### Exercise description:
In the records below, the relevant part opens with the line containing "Close-up of Y104V" and closes with the line containing "Close-up of Y104F"; print that part exactly and only, without its pictures.
[[ Data open ]]
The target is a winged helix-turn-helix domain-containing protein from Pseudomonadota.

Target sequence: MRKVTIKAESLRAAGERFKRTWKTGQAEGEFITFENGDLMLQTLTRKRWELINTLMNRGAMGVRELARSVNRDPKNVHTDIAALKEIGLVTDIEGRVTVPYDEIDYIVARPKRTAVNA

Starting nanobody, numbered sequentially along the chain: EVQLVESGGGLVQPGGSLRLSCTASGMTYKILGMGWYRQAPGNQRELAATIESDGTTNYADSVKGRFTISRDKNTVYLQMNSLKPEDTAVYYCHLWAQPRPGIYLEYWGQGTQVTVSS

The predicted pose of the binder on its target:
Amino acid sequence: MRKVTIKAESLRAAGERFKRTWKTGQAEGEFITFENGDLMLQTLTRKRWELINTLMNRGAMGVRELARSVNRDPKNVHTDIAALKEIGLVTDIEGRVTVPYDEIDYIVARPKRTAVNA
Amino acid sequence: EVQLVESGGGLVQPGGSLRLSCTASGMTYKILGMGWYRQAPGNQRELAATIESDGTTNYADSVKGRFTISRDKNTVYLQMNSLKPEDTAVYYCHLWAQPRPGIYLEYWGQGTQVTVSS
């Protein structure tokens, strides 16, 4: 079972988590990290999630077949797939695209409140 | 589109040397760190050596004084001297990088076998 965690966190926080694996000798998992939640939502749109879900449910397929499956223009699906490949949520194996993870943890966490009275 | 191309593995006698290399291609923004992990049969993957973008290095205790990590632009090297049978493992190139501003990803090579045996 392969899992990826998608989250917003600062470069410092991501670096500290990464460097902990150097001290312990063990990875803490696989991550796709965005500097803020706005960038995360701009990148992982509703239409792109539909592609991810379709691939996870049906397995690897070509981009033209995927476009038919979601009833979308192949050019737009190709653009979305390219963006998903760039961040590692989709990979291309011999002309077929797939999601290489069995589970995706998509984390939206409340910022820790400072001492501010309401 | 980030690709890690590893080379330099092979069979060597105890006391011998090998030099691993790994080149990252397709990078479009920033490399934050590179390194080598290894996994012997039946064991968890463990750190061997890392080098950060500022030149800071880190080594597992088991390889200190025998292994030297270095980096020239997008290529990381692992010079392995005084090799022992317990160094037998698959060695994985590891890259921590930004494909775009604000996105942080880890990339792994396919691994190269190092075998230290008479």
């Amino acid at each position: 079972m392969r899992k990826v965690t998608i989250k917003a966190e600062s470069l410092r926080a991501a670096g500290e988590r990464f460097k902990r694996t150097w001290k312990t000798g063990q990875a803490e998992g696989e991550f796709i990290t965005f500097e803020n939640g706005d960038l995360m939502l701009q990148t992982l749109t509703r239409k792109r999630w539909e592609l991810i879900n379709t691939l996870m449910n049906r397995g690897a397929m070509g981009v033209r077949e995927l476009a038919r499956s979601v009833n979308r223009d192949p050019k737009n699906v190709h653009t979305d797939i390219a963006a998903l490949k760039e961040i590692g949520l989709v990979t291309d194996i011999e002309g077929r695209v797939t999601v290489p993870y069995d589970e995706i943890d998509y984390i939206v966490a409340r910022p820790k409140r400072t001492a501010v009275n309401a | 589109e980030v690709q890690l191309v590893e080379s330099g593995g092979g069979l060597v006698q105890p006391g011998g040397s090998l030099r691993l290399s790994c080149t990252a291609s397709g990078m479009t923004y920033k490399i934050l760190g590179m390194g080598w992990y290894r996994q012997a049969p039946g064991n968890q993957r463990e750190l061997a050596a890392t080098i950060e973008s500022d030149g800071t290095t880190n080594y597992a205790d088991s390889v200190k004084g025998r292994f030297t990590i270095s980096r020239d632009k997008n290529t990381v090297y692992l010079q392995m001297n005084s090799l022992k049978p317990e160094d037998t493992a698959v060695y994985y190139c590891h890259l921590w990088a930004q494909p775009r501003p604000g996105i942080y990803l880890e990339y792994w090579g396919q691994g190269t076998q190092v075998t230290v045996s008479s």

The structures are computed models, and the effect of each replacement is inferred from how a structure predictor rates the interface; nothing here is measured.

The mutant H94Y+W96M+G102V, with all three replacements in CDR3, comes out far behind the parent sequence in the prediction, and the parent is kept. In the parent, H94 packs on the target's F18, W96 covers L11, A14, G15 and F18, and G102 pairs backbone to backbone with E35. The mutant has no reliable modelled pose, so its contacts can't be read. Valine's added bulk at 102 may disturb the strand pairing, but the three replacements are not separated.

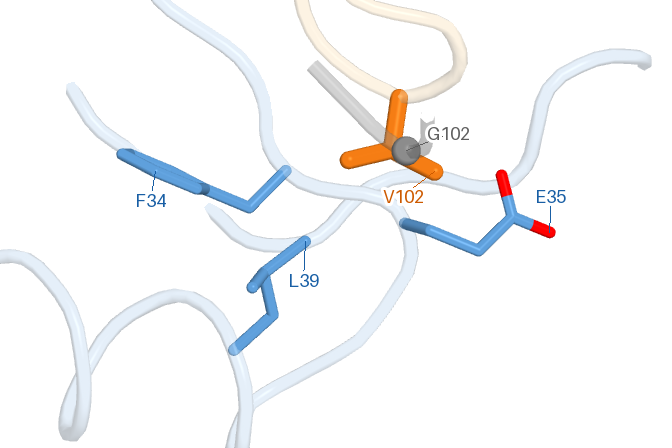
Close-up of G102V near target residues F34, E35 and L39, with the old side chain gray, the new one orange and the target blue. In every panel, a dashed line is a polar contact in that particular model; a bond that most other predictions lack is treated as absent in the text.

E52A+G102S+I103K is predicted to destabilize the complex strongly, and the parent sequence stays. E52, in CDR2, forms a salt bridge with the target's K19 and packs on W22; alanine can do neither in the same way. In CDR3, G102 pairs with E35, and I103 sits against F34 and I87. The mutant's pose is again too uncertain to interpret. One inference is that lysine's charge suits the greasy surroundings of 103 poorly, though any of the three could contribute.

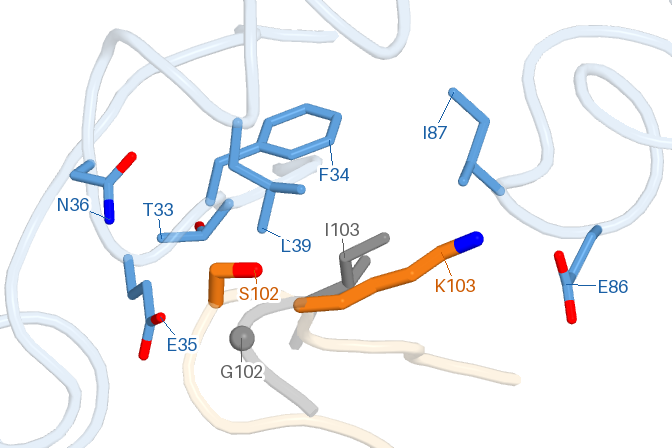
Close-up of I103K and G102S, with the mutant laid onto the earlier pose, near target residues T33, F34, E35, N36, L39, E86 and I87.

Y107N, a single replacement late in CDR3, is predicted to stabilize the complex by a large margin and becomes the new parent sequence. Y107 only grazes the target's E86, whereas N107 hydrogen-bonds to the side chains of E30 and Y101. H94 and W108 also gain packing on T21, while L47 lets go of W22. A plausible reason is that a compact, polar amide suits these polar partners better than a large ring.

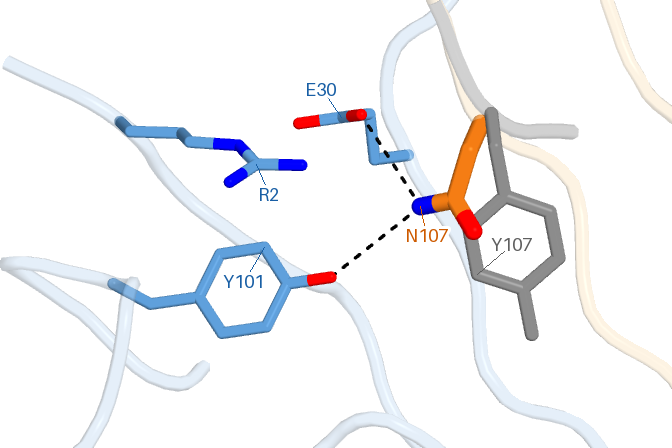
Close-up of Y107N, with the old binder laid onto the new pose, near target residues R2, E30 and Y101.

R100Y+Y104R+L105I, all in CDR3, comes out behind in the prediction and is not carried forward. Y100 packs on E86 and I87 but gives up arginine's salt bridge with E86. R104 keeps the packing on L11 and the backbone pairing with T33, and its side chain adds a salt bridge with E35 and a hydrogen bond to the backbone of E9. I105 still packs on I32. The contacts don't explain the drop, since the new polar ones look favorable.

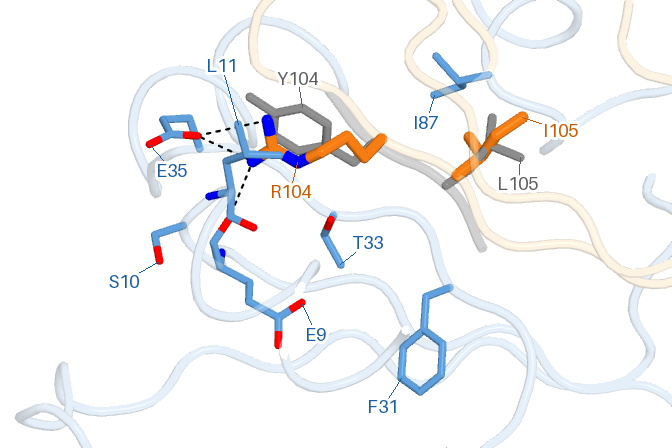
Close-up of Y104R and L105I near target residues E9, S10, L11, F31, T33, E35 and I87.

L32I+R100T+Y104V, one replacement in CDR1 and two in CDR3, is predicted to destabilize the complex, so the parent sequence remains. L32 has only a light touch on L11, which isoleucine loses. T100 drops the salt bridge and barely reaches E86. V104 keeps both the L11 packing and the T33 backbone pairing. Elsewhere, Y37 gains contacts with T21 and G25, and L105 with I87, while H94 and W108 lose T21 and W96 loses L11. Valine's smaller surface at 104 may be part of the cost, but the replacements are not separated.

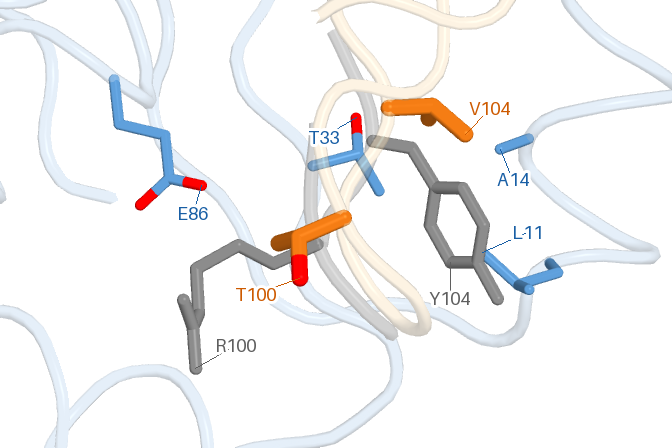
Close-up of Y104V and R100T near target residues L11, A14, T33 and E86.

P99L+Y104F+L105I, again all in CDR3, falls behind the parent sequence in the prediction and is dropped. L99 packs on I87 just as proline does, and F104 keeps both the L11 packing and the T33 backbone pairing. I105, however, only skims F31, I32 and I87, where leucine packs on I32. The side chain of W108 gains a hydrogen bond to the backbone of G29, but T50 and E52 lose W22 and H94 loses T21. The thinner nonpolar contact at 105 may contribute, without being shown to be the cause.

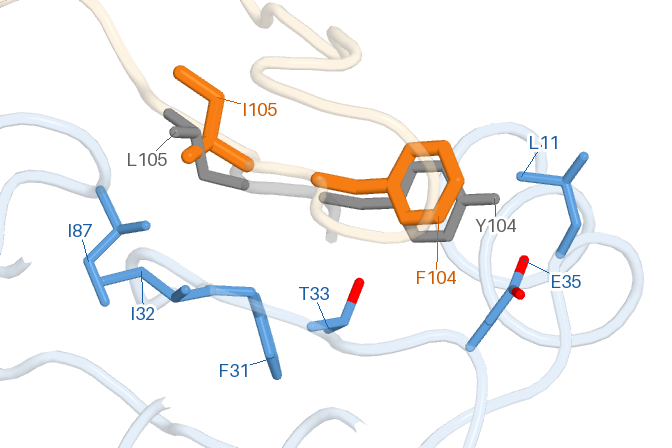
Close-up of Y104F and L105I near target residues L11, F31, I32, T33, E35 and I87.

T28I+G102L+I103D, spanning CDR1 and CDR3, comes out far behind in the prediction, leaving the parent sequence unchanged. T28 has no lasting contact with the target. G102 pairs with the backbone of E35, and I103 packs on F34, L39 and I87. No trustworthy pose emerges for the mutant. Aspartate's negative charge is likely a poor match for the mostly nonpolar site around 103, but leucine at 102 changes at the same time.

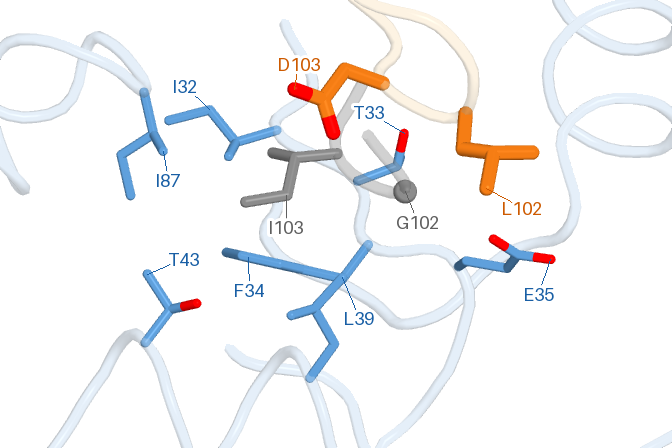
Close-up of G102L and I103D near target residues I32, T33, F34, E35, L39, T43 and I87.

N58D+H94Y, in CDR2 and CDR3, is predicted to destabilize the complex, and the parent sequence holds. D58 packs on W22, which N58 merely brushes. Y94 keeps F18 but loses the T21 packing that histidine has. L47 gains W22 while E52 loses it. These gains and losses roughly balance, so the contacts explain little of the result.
[[ Data closed ]]
### Result for this task:
Close-up of Y104V and R100T near target residues L11, A14, T33 and E86.

P99L+Y104F+L105I, again all in CDR3, falls behind the parent sequence in the prediction and is dropped. L99 packs on I87 just as proline does, and F104 keeps both the L11 packing and the T33 backbone pairing. I105, however, only skims F31, I32 and I87, where leucine packs on I32. The side chain of W108 gains a hydrogen bond to the backbone of G29, but T50 and E52 lose W22 and H94 loses T21. The thinner nonpolar contact at 105 may contribute, without being shown to be the cause.

Close-up of Y104F and L105I near target residues L11, F31, I32, T33, E35 and I87.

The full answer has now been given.